7 Dari rumusan masalah diatas, maka penelitian mengenai Analisis Efisiensi Produksi Padi dengan Metode Jajar Legowo pada SRI (System of Rice Intensification) di Nagari Situjuah Gadang Kecamatan Situjuah Limo Nagari Kabupaten Lima Puluh Kota penting untuk dilakukan. Adapun rumusan pertanyaan penelitian dalam penelitian ini adalah : 1. Bagaimana teknis budidaya padi dengan metode jajar legowo pada SRI di Nagari Situjuah Gadang Kecamatan Situjuah Limo Nagari Kabupaten Lima Puluh Kota? 2. Faktor-faktor produksi apa yang mempengaruhi produksi padi dengan metode jajar legowo pada SRI di Nagari Situjuah Gadang Kecamatan Situjuah Limo Nagari Kabupaten Lima Puluh Kota? 3. Bagaimana tingkat efisiensi produksi padi dengan metode jajar legowo pada SRI di Nagari Situjuah Gadang Kecamatan Situjuah Limo Nagari Kabupaten Lima Puluh Kota? C. Tujuan Penelitian Adapun tujuan penelitian ini, yaitu: 1. Mendeskripsikan teknis budidaya padi dengan metode jajar legowo pada SRI di Nagari Situjuah Gadang Kecamatan Situjuah Limo Nagari Kabupaten Lima Puluh Kota 2. Menganalisis faktor-faktor produksi yang mempengaruhi produksi padi dengan metode jajar legowo pada SRI di Nagari Situjuah Gadang Kecamatan Situjuah Limo Nagari Kabupaten Lima Puluh Kota. 3. Mengetahui tingkat efisiensi produksi padi dengan metode jajar legowo pada SRI di Nagari Situjuah Gadang Kecamatan Situjuah Limo Nagari Kabupaten Lima Puluh Kota. D. Manfaat Penelitian Penelitian ini diharapkan dapat memberikan manfaat sebagai berikut: 1. Manfaat Teoritis a) Untuk memperkaya khasanah pengetahuan yang berkaitan dengan teori produksi dan efisiensi, khususnya pada usahatani padi.

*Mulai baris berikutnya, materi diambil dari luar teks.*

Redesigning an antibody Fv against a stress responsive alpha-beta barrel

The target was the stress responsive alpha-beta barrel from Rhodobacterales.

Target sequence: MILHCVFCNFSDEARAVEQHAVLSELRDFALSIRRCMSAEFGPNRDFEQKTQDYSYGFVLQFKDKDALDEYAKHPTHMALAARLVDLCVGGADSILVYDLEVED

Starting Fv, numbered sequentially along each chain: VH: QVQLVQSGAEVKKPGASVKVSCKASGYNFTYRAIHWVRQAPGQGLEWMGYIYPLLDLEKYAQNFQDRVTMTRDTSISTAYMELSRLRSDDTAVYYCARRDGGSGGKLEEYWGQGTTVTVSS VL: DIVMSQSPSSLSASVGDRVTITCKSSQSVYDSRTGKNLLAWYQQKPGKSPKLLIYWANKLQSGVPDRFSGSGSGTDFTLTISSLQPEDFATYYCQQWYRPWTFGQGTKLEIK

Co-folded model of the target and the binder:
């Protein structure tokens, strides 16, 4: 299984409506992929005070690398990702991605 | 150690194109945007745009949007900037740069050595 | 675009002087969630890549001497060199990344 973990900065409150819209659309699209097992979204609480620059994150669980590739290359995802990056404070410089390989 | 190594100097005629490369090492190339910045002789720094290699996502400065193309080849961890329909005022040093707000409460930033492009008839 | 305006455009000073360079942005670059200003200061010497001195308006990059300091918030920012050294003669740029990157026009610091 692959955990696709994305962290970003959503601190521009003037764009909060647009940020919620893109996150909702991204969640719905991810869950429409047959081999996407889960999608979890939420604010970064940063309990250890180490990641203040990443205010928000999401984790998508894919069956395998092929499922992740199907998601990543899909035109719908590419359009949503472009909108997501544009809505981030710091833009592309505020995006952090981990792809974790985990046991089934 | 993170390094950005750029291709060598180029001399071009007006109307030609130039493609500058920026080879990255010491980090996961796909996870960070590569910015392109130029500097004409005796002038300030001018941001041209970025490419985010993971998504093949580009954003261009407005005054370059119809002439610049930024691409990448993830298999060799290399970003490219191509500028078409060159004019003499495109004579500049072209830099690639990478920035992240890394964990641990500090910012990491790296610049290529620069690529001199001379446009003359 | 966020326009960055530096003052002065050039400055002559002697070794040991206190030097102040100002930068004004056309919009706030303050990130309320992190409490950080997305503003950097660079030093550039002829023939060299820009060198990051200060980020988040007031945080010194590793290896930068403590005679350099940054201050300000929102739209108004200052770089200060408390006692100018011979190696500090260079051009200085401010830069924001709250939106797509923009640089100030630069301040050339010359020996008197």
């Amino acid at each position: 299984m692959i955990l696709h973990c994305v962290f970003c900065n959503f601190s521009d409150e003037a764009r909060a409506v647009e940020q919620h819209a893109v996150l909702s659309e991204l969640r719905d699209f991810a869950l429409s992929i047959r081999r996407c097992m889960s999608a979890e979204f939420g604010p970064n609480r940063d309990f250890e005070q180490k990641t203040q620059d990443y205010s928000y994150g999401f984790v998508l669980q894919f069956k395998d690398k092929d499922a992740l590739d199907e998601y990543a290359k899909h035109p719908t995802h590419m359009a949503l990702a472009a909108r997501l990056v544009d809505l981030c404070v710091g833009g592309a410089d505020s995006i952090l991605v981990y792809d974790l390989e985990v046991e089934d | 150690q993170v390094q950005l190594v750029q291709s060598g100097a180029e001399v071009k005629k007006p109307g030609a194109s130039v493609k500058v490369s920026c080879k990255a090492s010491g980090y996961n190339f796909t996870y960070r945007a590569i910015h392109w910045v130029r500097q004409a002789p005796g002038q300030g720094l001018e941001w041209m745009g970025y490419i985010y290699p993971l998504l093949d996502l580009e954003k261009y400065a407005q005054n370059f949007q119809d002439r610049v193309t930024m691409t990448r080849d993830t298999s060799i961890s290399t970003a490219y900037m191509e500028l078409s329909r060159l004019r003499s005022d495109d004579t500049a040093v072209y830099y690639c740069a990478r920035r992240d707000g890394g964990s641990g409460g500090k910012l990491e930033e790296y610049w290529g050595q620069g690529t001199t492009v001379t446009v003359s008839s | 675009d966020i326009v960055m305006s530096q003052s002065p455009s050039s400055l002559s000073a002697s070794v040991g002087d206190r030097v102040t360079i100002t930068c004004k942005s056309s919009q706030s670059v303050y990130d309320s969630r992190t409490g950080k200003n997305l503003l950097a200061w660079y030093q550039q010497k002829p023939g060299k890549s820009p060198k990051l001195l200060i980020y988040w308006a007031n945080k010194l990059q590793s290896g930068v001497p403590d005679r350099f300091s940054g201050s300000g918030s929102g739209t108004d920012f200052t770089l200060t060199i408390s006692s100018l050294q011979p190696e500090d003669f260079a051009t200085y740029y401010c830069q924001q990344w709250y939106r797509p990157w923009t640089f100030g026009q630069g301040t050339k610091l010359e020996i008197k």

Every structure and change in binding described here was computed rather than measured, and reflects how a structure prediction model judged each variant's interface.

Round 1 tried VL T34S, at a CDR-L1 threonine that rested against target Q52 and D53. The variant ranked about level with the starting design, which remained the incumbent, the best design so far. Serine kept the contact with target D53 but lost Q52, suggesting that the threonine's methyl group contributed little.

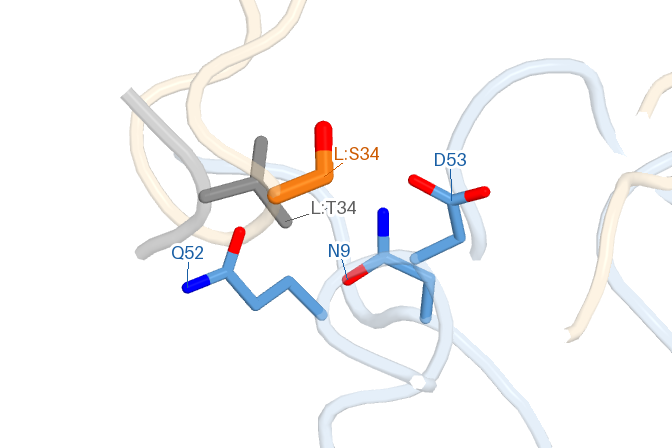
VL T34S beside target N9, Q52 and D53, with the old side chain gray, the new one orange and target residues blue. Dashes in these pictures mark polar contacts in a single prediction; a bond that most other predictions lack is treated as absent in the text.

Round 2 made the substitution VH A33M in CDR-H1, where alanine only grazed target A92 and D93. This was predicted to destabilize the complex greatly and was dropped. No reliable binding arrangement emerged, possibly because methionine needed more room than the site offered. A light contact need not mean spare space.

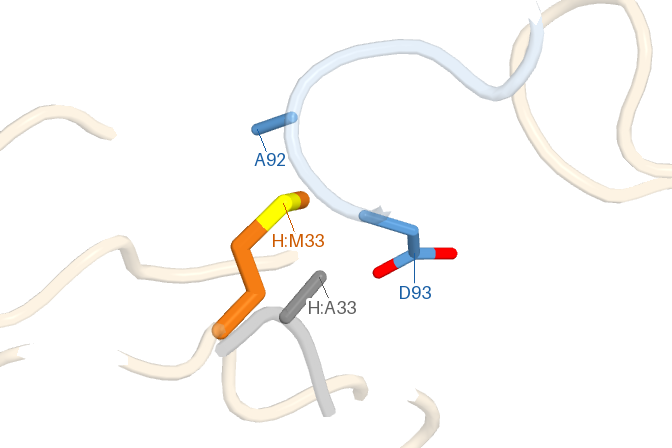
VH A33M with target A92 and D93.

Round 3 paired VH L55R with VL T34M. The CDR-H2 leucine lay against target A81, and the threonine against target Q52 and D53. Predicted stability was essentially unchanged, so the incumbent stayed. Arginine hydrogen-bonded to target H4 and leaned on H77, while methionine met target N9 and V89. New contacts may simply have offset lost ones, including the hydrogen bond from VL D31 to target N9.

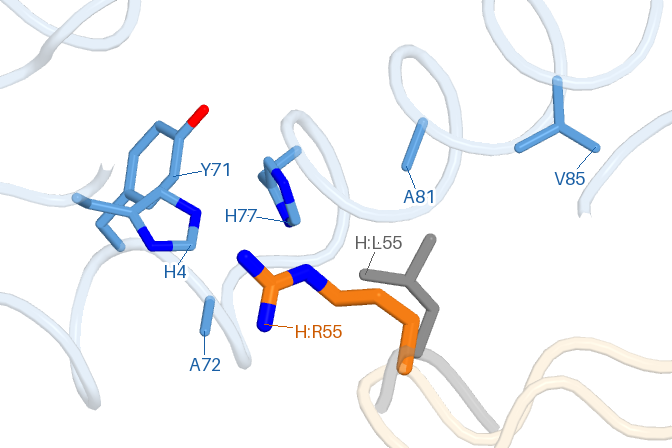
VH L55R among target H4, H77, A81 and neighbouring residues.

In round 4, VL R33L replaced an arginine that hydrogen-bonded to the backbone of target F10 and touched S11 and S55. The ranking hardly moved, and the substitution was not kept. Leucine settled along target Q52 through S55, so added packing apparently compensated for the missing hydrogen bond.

8 2. Manfaat Praktis. a) Bagi petani (produsen) sebagai pedoman untuk meningkatkan hasil produksi melalui alokasi input atau penggunaan faktor-faktor produksi dalam pengembangan usahatani kususnya padi sawah. b) Bagi pemerintah sebagai pedoman dalam menentukan alternatif kebijakan upaya pengembangan usahatani padi dalam usaha meningkatkan kesejahteraan petani dan peningkatan produksi. c) Bagi peneliti dan mahasiswa, sebagai sarana dalam menerapkan teori dan ilmu yang dipelajari dan juga dijadikan referensi dalam melakukan penelitian selanjutnya.